What you can do: It can be hard to take a holistic, objective view of your own programs and systems. This is one ABM challenge where you may want to bring in the experts. An outside team like BOL has established processes to evaluate and align your technology, so you can implement a truly data-driven marketing strategy.
Personalization is the cornerstone of any ABM strategy – without content that is highly personalized and targeted, you’re not really doing ABM at all. The first step to personalization is to build your target account list (TAL), which can be an ABM challenge in itself (this goes along with challenge #3: when your technology is optimized, making and updating TALs gets much easier). Then you still need to create content that will connect with that list on a deeper level.
What you can do: Always put your audience first: Create an account-based content marketing strategy that focuses on what matters to your target accounts, not to your business. Dig into their pain points and offer content that helps solve them. It’s the reason content is king, in any type of marketing.
This account-based marketing challenge goes hand-in-hand with personalization: After all, content personalized to a particular industry, decision-maker or even individual is great for breaking through to your target audience but less great for scaling your ABM program. And in today’s landscape, every marketer is responsible for proving the ROI of their efforts – an ROI that is often realized through scaling.
What you can do: With the right content strategy, you can create assets that are easily refreshed for specific industries or decision-making roles. You can also create templates for things like landing pages that you can use for 1:1 campaigns. But, like many other ABM challenges, the real answer here is technology. Automate as much of your ABM process as possible, and ROI will follow.

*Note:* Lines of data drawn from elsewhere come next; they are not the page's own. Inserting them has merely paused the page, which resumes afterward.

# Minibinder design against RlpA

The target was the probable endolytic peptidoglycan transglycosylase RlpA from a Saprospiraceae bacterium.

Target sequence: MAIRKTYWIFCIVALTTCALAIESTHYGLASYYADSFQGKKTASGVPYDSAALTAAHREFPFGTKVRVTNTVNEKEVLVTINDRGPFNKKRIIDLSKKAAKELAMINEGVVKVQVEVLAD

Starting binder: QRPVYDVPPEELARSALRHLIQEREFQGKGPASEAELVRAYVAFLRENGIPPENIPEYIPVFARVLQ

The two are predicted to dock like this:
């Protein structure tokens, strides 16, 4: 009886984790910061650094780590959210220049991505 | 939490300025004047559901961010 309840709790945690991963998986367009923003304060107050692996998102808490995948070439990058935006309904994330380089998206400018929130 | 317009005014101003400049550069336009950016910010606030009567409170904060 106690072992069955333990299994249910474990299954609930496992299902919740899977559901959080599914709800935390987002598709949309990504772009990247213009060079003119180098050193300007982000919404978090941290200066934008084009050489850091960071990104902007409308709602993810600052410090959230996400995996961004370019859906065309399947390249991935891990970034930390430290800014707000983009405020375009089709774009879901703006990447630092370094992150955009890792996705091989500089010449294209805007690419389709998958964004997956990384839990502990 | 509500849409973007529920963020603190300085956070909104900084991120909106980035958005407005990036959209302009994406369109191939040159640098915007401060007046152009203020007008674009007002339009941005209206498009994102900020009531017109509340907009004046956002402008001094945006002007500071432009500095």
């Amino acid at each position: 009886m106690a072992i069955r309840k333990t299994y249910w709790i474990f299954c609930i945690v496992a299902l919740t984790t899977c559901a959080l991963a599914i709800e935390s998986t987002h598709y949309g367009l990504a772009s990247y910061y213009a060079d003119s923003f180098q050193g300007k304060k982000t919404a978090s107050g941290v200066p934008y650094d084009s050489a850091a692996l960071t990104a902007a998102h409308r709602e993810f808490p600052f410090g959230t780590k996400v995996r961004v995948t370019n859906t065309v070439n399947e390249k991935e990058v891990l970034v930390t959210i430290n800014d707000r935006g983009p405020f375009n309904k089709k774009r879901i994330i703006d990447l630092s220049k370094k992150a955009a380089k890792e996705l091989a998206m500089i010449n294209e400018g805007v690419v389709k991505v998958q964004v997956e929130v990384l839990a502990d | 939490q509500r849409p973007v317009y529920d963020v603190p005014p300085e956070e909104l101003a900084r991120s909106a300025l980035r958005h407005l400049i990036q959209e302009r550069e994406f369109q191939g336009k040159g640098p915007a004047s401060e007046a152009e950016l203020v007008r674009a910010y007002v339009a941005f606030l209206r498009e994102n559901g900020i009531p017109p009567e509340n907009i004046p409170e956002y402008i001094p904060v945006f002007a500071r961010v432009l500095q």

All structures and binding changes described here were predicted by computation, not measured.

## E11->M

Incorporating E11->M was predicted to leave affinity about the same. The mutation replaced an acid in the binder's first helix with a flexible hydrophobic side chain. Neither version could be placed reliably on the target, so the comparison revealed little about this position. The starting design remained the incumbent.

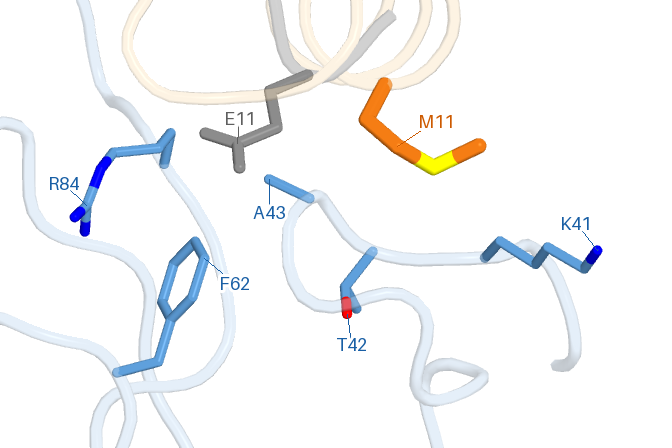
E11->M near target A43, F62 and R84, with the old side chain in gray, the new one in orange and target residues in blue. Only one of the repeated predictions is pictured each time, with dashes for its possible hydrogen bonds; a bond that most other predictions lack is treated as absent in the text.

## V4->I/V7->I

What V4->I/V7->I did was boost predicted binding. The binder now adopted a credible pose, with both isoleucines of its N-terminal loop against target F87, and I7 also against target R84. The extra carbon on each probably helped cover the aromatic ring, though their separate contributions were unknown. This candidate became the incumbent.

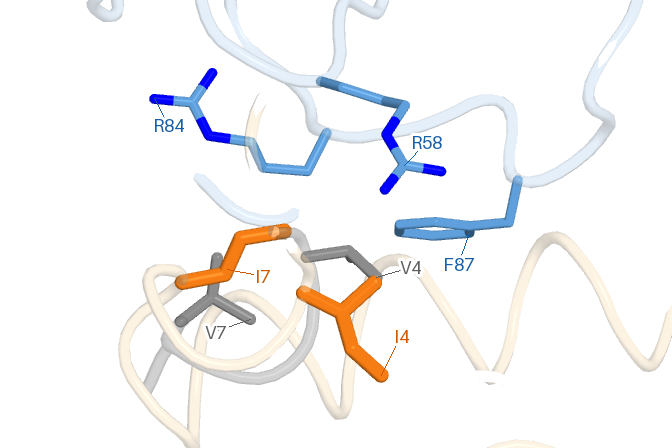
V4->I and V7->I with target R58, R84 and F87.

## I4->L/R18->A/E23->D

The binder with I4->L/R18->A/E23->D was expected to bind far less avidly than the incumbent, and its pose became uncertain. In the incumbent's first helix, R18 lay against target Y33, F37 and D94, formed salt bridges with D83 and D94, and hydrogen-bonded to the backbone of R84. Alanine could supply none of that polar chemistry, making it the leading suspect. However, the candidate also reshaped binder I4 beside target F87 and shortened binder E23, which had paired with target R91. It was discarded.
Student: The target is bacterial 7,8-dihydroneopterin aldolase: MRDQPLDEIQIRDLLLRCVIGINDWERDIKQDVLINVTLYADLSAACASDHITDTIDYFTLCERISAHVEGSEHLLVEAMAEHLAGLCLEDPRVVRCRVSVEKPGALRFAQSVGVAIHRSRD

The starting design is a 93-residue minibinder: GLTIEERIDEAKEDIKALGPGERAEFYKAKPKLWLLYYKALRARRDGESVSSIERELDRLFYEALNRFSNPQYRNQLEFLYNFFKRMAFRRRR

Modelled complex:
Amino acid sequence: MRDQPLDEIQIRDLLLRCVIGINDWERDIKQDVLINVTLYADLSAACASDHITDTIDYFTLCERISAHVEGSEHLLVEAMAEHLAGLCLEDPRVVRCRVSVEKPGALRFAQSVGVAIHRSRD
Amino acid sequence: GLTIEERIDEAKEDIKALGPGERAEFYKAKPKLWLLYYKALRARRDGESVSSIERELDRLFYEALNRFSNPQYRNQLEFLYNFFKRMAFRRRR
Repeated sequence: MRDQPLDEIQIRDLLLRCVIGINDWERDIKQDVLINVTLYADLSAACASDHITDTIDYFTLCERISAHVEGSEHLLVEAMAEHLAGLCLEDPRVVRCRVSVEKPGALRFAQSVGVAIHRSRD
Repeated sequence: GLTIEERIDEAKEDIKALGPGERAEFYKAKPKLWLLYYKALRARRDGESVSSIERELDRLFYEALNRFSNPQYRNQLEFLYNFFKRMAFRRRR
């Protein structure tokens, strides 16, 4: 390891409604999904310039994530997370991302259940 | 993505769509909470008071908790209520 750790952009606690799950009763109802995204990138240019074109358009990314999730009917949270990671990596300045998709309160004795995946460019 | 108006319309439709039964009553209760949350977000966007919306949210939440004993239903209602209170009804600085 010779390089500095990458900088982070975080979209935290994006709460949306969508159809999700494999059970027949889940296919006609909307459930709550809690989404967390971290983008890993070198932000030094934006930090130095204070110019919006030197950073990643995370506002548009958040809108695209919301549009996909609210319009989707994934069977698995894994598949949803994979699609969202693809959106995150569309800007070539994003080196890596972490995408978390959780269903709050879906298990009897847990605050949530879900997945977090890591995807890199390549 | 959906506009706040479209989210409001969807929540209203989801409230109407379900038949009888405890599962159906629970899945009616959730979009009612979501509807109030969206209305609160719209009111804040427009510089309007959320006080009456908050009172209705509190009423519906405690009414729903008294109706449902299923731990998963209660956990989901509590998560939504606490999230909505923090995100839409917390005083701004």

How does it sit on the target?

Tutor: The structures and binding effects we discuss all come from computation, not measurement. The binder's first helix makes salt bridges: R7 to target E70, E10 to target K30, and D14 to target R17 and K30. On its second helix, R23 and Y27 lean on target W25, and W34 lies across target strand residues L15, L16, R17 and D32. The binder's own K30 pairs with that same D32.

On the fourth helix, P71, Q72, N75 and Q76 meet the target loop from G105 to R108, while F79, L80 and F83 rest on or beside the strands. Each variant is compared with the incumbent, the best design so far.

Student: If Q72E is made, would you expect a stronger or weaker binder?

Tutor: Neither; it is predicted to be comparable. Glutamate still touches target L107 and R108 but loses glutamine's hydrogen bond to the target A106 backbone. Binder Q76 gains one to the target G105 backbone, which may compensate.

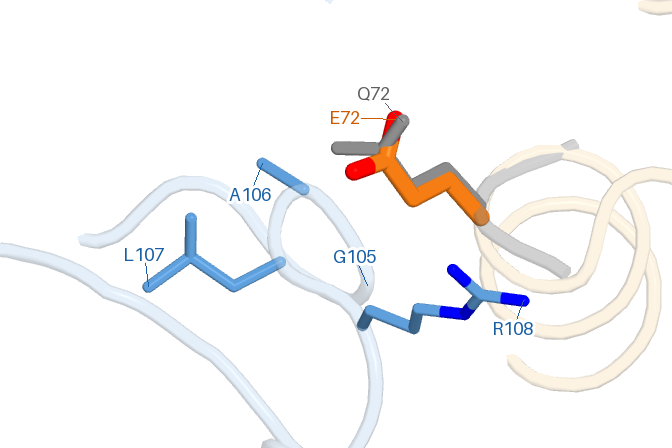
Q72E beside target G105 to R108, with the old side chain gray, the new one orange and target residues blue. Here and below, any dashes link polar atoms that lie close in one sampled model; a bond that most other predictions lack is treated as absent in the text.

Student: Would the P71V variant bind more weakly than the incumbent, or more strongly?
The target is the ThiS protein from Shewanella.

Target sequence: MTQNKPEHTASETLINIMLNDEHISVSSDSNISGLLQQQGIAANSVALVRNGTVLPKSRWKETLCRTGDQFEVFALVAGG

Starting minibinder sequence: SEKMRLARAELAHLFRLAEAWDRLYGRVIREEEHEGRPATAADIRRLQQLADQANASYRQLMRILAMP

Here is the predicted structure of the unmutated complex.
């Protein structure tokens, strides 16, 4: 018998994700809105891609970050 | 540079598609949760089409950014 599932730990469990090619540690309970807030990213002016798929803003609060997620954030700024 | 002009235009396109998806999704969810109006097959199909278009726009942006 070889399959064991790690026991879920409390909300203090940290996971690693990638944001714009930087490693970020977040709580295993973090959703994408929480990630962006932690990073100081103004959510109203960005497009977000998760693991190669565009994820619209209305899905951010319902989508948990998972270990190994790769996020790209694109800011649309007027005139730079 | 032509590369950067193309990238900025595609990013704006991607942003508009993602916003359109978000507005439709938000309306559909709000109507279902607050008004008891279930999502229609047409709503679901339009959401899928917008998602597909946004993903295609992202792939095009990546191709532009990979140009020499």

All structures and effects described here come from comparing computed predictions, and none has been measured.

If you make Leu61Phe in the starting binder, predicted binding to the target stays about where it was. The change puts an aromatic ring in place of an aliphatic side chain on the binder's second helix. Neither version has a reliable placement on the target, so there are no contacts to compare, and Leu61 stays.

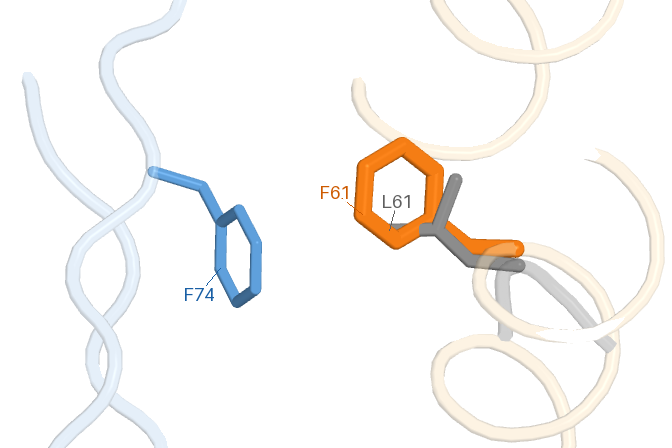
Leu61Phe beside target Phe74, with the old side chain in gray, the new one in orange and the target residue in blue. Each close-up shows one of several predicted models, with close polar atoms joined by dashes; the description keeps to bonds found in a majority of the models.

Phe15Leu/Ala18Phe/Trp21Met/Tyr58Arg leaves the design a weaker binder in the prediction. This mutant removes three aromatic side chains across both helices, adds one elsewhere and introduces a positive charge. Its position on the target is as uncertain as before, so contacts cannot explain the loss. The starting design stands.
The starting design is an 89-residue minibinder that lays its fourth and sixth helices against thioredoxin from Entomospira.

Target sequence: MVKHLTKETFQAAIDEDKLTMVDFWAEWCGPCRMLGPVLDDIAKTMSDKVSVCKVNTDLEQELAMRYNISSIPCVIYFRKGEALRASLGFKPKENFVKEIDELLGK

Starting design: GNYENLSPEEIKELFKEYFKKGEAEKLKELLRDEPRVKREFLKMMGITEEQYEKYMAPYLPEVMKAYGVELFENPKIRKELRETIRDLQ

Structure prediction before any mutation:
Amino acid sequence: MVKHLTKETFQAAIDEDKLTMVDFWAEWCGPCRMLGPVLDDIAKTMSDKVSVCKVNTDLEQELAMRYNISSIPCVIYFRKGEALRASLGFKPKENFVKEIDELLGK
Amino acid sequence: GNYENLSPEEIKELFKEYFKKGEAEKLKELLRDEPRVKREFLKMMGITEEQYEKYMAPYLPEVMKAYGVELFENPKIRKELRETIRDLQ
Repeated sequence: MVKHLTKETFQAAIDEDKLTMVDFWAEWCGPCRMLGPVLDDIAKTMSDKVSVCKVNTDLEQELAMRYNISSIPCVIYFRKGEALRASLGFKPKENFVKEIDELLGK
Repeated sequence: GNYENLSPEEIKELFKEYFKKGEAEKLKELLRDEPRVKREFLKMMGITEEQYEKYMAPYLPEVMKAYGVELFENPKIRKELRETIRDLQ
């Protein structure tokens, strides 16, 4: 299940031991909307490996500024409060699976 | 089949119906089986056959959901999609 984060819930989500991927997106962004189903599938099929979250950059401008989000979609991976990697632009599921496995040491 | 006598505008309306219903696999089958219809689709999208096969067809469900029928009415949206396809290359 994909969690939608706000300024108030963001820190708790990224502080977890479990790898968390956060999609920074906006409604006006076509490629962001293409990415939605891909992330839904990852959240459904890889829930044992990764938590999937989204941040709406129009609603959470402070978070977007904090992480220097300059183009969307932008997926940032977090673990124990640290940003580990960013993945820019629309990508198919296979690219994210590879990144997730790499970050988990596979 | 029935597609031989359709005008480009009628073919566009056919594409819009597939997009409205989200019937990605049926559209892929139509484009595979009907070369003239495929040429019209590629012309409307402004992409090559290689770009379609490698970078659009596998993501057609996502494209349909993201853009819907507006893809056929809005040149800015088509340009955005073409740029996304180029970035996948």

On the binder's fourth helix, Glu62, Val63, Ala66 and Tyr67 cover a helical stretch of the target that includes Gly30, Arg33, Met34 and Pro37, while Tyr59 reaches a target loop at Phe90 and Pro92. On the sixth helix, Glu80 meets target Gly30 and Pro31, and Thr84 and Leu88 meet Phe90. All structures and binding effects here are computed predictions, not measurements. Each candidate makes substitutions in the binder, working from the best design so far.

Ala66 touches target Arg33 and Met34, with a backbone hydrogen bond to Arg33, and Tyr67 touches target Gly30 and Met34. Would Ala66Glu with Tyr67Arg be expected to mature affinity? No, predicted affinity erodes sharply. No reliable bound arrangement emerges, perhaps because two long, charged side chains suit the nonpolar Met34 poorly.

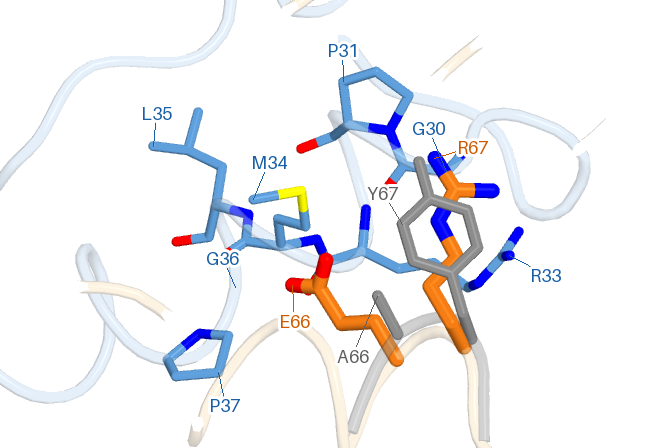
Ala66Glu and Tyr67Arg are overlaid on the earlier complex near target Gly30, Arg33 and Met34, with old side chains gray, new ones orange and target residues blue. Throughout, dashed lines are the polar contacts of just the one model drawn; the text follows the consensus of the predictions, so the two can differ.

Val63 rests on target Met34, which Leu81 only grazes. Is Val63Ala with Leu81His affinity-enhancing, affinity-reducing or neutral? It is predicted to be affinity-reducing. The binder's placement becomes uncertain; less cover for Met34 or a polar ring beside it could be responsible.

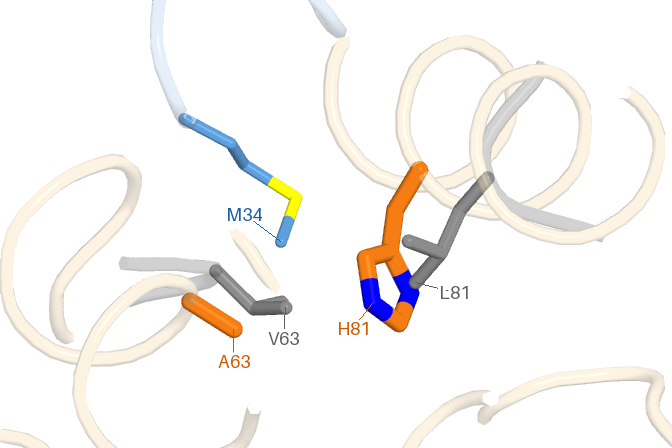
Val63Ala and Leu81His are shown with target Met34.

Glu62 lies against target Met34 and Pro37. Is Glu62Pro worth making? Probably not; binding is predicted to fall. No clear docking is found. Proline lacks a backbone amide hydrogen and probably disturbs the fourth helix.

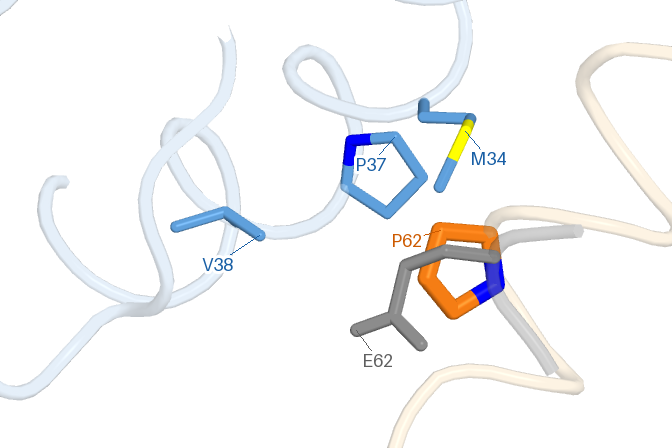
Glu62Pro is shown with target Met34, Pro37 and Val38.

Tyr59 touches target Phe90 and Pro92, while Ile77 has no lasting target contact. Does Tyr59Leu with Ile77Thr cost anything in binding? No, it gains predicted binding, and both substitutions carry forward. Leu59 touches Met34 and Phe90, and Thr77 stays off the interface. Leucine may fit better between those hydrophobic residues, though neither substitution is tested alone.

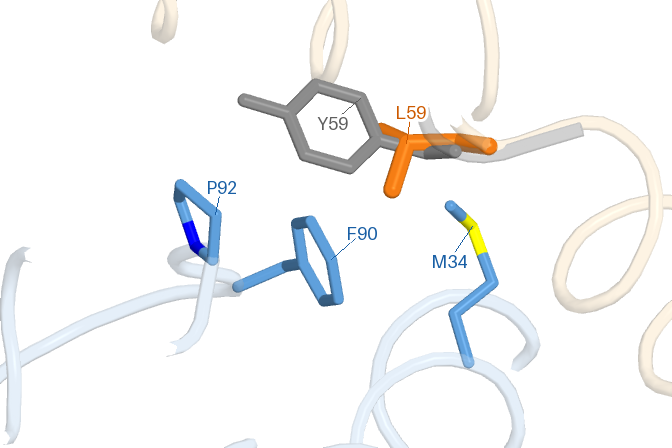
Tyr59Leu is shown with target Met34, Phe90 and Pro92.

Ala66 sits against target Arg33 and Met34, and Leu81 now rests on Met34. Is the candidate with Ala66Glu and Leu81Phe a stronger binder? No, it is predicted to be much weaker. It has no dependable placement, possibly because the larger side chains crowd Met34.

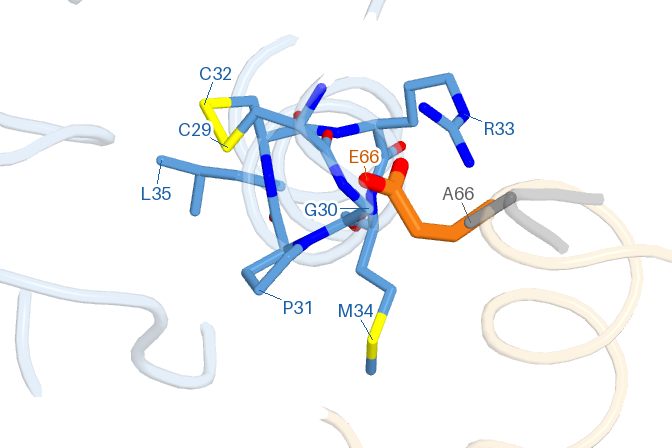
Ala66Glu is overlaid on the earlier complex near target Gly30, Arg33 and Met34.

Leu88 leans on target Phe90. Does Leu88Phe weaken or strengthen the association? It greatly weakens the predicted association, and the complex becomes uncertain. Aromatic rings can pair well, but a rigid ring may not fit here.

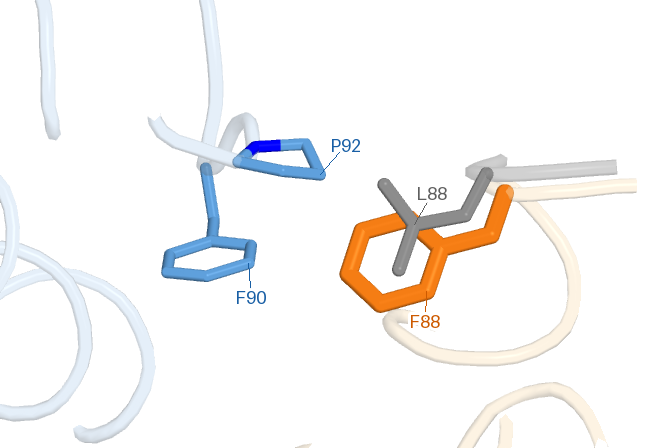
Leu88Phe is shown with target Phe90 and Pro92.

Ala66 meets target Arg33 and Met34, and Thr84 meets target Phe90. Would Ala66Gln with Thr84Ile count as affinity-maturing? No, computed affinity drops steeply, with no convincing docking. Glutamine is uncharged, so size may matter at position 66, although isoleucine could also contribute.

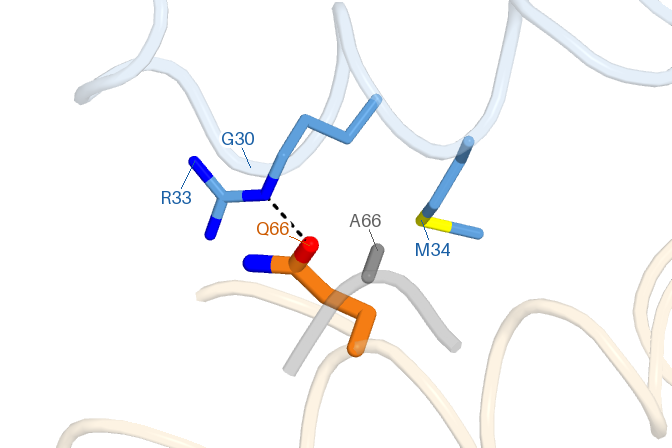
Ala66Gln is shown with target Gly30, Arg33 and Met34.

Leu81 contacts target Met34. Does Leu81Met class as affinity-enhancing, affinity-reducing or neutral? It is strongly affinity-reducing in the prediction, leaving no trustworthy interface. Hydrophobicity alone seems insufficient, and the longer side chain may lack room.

Now we’re getting into some new ABM challenges marketers are seeing that have been brought about by the recent shifts in the workplace. By some estimates, 25–30% of the workforce will be working at home more than one day a week by the end of 2021, and those numbers rise for work that can easily be done at home – like your B2B buyers. Plus, the pandemic has completely transformed the sales funnel – and this trend isn’t likely to reverse itself in the near future, at least not entirely. All of this affects your ability to track, target and reach B2B buyers.
What you can do: Now is the time to focus on segmenting and optimizing your data. Explore new channels that aren’t usually associated with ABM or B2B marketing, such as Facebook, Twitter, Gmail display ads, podcasts, and over-the-top ads for smart TVs. And tailor your messaging to speak to the times, without being overbearing.
With the recent passage of the California Consumer Privacy Act (CCPA) and the New York SHIELD Act, plus upcoming laws in many other states, consumer privacy has become one of the hottest account-based marketing challenges. Tech companies are getting in on the debate, giving users new privacy settings that could affect your tracking. And third-party cookies are disappearing, impacting the bid stream and your media performance.
What you can do: Data isn’t completely dead, but it will change. First-party data will become king, as it can be used appropriately and in accordance with the new laws. Contextual targeting and real-time behavioral data will also be important pieces of the new data puzzle.
While you’re sure to encounter some ABM challenges on this journey, at the end of the day, it shouldn’t be stressful. Every challenge has an answer if you know where to look.